═══ DATASET RECORDS
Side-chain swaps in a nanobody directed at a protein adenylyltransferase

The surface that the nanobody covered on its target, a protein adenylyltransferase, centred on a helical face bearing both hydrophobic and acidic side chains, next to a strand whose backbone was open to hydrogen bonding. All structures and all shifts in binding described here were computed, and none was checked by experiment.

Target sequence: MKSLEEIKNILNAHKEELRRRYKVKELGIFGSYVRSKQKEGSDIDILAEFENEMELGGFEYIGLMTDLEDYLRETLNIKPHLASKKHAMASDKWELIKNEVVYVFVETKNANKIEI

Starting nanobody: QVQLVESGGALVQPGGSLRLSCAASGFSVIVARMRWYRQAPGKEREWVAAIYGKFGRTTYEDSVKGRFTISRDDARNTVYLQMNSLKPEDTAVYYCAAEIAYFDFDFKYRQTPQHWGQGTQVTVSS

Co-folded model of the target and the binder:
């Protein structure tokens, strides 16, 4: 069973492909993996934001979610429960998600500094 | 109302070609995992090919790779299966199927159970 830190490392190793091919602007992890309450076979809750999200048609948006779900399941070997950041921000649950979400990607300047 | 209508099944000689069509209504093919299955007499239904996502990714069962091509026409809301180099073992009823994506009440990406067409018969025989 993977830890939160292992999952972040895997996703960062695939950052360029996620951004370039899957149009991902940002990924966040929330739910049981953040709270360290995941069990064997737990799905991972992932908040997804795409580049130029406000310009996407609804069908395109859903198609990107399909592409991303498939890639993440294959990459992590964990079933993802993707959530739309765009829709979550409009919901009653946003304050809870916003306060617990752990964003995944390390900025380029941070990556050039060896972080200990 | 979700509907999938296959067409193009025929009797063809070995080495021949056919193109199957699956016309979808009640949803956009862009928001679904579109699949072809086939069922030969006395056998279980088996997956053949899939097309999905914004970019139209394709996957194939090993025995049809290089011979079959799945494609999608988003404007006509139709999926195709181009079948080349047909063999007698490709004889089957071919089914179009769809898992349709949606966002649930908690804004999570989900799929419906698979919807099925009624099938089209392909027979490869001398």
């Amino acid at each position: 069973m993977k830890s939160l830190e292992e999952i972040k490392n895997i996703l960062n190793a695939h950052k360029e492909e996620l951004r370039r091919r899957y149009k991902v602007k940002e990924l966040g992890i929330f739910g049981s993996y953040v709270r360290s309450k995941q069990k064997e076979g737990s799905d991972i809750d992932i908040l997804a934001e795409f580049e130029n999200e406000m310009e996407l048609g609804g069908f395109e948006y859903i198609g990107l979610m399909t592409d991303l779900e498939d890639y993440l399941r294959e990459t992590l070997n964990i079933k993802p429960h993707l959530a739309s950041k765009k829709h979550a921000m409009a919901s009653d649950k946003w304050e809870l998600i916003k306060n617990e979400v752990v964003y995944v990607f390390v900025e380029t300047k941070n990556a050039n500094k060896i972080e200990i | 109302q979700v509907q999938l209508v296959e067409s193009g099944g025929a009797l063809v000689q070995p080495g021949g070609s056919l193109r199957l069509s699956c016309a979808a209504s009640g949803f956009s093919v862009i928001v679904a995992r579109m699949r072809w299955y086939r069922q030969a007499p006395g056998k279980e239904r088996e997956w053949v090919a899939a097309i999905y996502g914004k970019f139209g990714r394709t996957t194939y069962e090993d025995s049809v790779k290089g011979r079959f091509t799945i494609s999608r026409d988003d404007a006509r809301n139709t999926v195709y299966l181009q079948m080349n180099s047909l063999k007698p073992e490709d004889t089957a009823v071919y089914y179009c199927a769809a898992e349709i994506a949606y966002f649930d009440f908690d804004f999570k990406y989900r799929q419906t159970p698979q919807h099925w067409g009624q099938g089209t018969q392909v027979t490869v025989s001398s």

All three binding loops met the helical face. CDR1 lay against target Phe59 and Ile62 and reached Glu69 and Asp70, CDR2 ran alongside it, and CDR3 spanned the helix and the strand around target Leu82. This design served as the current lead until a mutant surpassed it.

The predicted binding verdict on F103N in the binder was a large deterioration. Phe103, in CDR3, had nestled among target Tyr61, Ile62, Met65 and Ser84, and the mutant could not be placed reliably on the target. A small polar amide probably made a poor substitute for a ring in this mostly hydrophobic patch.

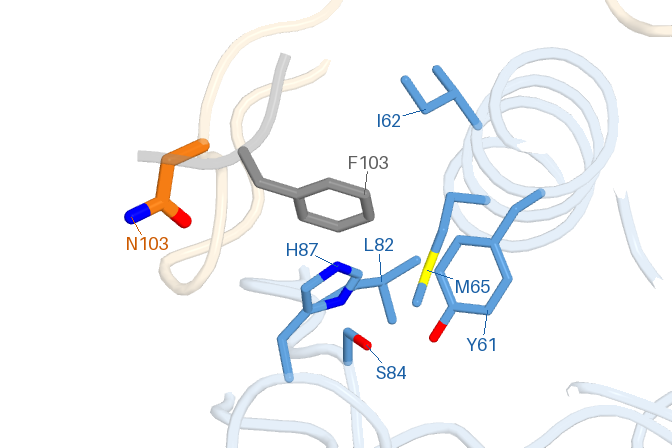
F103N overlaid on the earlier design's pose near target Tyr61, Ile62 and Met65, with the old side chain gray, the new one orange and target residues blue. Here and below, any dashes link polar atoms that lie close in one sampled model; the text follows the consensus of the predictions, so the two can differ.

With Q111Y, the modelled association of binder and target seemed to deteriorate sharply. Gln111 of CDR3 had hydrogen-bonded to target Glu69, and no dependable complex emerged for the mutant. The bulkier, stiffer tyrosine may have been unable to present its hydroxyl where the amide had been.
══════
═══ DATASET RECORDS
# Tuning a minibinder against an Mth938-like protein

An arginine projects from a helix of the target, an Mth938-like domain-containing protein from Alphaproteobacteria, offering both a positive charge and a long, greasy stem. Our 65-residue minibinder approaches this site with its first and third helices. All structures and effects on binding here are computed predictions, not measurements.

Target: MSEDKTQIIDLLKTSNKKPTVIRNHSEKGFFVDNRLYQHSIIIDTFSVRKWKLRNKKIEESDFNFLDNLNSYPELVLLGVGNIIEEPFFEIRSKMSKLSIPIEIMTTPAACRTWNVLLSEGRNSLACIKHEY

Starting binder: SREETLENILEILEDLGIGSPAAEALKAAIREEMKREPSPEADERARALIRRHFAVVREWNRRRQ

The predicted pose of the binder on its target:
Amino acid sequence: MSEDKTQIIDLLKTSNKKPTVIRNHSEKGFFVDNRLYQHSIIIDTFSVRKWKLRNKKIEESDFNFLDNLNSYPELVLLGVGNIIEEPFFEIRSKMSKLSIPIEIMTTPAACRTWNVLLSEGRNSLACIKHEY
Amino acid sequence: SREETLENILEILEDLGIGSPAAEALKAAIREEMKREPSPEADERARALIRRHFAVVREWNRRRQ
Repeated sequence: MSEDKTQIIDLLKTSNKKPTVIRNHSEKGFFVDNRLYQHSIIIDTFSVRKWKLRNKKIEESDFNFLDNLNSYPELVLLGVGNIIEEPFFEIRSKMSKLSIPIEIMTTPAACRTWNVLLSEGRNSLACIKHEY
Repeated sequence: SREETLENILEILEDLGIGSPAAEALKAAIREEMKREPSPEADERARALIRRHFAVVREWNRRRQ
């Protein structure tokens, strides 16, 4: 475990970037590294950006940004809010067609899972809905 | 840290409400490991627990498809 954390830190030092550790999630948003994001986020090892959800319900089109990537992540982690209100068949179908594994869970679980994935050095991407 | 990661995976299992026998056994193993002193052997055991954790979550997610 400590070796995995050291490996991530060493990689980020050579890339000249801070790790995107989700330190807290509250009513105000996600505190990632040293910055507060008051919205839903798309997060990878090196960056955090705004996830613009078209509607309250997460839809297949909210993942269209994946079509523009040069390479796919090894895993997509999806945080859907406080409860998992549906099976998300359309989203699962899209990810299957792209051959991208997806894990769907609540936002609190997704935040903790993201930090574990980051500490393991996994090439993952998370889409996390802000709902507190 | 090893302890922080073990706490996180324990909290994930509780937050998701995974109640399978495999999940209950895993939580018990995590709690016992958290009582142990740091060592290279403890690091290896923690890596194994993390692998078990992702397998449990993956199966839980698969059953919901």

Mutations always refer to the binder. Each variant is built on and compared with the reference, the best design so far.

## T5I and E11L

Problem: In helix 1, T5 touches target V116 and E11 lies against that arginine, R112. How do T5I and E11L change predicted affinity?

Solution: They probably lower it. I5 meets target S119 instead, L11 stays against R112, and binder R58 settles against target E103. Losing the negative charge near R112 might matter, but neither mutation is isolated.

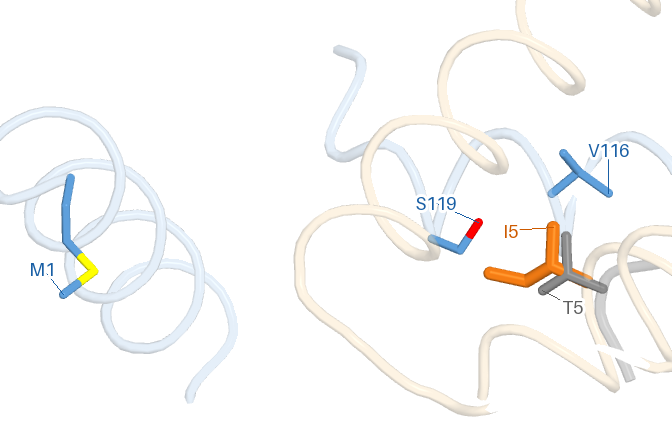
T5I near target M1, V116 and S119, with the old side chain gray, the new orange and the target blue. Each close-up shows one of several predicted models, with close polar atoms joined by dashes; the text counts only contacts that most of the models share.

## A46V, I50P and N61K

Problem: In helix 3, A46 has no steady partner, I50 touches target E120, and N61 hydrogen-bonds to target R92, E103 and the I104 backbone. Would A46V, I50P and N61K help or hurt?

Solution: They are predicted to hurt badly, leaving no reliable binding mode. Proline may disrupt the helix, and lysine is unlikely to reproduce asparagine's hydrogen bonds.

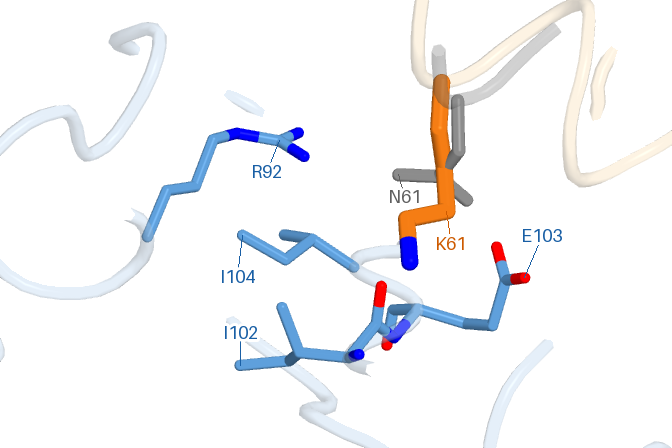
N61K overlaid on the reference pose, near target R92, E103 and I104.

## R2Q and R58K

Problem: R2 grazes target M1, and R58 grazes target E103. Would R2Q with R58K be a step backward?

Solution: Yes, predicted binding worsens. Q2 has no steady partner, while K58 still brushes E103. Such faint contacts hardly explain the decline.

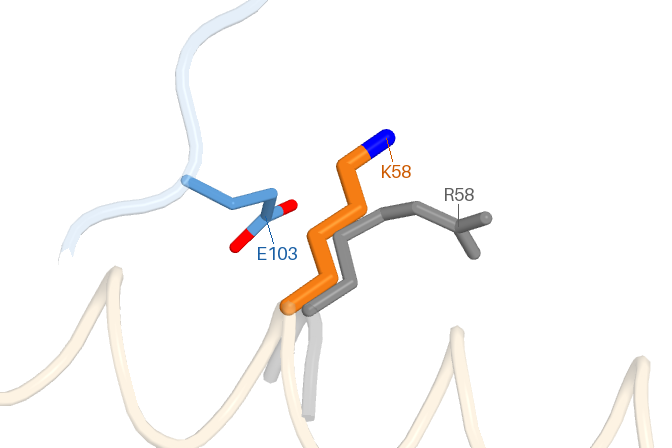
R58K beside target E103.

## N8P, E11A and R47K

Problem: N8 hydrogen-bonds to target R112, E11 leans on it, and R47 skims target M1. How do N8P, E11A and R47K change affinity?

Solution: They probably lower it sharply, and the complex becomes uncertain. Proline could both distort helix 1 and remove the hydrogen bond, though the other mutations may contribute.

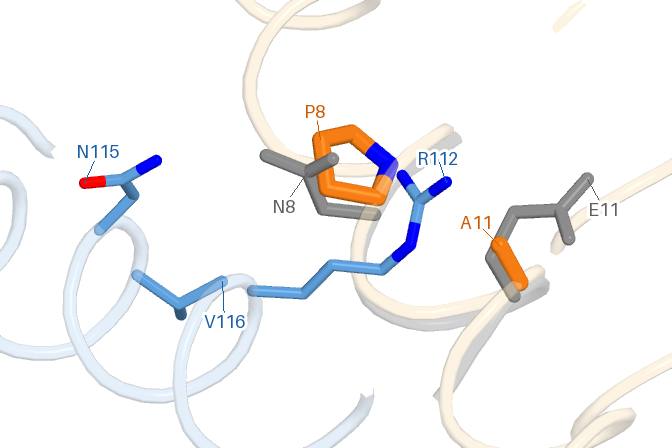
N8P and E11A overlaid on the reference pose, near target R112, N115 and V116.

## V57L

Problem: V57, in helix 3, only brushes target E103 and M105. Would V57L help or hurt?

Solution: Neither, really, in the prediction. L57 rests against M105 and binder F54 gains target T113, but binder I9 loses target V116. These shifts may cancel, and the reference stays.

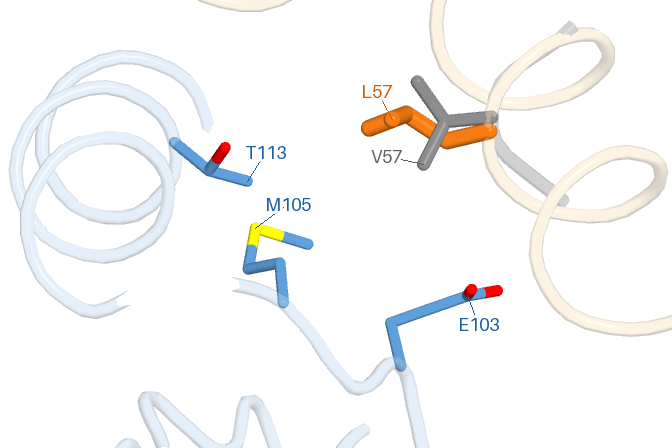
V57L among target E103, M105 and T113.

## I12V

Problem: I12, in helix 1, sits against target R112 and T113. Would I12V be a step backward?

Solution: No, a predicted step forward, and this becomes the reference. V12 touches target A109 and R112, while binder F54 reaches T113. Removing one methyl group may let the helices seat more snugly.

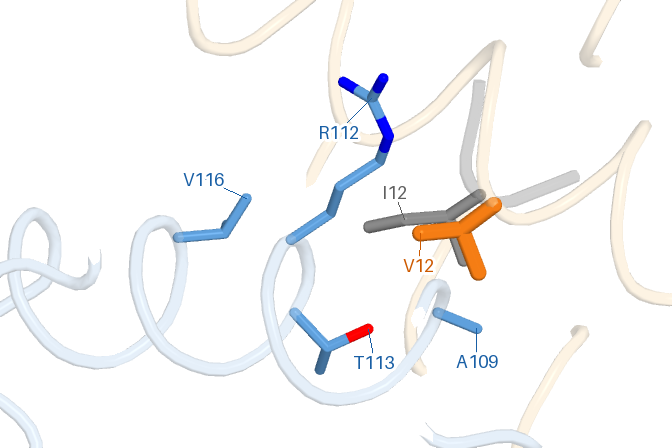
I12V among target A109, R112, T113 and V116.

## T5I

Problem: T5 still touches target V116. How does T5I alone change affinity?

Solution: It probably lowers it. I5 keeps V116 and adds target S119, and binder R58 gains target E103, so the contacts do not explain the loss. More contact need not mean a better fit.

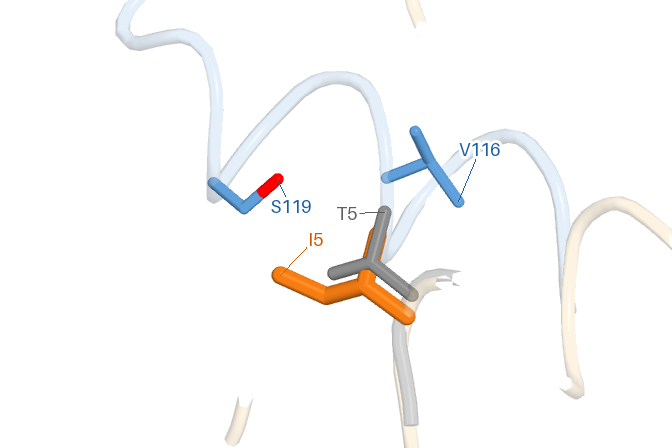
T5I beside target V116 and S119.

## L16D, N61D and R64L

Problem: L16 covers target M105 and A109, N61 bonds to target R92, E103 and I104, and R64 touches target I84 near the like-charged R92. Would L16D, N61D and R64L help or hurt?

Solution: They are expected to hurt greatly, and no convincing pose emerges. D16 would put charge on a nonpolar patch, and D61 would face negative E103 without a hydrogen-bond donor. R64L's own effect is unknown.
══════
═══ DATASET RECORDS
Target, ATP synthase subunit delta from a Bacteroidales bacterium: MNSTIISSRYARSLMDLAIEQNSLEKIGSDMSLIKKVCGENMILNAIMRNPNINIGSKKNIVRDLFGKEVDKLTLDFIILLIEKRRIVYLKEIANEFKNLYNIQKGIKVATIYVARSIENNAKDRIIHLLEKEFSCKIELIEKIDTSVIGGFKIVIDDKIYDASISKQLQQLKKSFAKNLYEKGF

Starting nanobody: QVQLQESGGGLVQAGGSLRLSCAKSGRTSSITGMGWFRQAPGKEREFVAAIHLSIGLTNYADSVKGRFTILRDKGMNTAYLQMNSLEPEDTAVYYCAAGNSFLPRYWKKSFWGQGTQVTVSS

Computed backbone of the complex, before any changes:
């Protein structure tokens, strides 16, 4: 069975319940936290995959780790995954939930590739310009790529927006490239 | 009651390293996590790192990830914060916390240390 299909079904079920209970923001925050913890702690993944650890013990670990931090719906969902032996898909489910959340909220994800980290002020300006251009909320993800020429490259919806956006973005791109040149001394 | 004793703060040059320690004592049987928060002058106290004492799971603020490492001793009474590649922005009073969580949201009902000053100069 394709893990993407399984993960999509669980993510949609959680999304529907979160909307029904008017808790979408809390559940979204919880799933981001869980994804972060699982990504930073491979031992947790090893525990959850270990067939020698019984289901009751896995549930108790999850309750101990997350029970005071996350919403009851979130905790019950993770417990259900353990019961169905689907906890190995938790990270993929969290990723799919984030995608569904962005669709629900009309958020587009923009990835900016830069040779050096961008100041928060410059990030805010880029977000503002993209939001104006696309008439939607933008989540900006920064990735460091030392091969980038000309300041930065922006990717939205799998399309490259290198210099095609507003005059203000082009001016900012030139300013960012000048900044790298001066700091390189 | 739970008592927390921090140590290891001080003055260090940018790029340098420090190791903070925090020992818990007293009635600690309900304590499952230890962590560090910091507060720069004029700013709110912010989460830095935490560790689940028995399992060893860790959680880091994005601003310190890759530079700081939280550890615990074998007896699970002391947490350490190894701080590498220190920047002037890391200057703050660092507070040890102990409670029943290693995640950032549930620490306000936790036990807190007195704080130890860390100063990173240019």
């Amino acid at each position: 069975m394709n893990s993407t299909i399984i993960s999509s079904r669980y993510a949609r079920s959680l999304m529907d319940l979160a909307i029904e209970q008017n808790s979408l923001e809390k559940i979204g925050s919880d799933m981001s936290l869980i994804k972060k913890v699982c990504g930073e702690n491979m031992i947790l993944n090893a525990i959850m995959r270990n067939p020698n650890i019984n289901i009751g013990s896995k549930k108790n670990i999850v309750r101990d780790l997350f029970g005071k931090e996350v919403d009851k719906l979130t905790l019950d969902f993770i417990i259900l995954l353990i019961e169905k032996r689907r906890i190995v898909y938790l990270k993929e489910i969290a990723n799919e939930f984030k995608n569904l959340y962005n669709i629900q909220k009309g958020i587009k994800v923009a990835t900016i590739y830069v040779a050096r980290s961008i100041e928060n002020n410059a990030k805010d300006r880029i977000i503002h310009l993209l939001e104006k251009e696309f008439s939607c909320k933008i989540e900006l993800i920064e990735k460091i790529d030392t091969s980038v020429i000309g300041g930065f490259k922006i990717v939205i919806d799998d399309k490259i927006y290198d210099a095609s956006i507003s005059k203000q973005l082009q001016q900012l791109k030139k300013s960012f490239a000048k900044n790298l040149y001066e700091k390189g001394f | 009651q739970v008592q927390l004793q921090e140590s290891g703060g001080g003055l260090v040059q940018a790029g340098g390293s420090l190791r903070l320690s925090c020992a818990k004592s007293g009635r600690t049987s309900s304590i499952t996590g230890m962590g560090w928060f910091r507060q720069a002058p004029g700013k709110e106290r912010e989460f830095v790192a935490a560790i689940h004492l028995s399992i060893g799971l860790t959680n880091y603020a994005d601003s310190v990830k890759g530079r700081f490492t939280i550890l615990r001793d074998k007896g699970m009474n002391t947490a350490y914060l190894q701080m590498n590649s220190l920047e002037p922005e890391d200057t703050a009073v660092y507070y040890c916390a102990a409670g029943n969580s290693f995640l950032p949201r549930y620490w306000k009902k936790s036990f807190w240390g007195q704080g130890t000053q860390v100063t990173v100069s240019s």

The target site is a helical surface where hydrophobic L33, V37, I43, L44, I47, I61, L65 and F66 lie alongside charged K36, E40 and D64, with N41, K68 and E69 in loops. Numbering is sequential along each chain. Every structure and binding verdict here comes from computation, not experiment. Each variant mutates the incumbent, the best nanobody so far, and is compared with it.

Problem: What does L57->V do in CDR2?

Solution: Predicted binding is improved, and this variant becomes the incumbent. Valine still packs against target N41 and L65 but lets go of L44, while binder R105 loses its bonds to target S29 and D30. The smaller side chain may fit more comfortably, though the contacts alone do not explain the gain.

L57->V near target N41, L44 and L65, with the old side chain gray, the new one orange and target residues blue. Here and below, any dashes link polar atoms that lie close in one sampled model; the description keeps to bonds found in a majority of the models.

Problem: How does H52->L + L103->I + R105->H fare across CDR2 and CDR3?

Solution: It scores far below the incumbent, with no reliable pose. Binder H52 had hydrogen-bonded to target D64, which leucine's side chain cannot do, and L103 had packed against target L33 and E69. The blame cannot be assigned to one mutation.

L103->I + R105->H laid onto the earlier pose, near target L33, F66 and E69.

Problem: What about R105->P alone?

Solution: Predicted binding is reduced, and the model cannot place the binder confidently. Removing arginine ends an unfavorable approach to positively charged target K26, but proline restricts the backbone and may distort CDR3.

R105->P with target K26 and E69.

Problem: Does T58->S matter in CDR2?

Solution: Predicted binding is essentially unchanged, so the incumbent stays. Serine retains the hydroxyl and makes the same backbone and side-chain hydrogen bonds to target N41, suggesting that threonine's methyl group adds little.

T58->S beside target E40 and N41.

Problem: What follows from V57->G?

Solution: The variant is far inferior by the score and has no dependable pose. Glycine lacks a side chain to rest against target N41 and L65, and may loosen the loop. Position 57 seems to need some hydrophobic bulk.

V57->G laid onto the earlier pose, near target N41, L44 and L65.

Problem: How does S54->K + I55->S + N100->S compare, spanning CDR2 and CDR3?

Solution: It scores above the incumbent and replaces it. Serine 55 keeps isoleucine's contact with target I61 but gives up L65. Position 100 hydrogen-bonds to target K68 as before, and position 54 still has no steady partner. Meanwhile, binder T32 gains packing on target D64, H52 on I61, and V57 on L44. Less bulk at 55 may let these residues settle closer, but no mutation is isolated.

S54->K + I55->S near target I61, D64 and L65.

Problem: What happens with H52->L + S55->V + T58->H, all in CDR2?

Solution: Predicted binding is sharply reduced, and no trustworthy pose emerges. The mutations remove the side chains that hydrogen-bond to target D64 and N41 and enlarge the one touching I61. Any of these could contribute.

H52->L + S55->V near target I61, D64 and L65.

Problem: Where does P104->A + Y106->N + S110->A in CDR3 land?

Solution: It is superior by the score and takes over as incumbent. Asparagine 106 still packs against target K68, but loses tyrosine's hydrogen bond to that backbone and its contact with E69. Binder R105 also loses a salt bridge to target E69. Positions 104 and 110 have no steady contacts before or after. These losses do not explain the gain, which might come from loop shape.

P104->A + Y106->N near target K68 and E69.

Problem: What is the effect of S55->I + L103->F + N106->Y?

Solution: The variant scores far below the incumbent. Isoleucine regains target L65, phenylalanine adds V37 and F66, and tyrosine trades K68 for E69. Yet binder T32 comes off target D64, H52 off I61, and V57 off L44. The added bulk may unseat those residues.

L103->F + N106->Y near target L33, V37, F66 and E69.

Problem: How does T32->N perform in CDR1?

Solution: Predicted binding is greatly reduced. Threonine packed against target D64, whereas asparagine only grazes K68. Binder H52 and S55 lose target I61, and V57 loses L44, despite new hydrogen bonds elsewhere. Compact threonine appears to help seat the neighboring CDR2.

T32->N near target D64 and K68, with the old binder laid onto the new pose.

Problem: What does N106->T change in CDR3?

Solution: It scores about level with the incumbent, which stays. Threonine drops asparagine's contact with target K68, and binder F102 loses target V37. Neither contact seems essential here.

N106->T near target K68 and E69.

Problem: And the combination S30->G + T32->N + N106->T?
══════
§ PROBLEM: List, from the entries above, every line in which the word "matter" shows up.

§ RESPONSE:
Solution: They probably lower it. I5 meets target S119 instead, L11 stays against R112, and binder R58 settles against target E103. Losing the negative charge near R112 might matter, but neither mutation is isolated.
Problem: Does T58->S matter in CDR2?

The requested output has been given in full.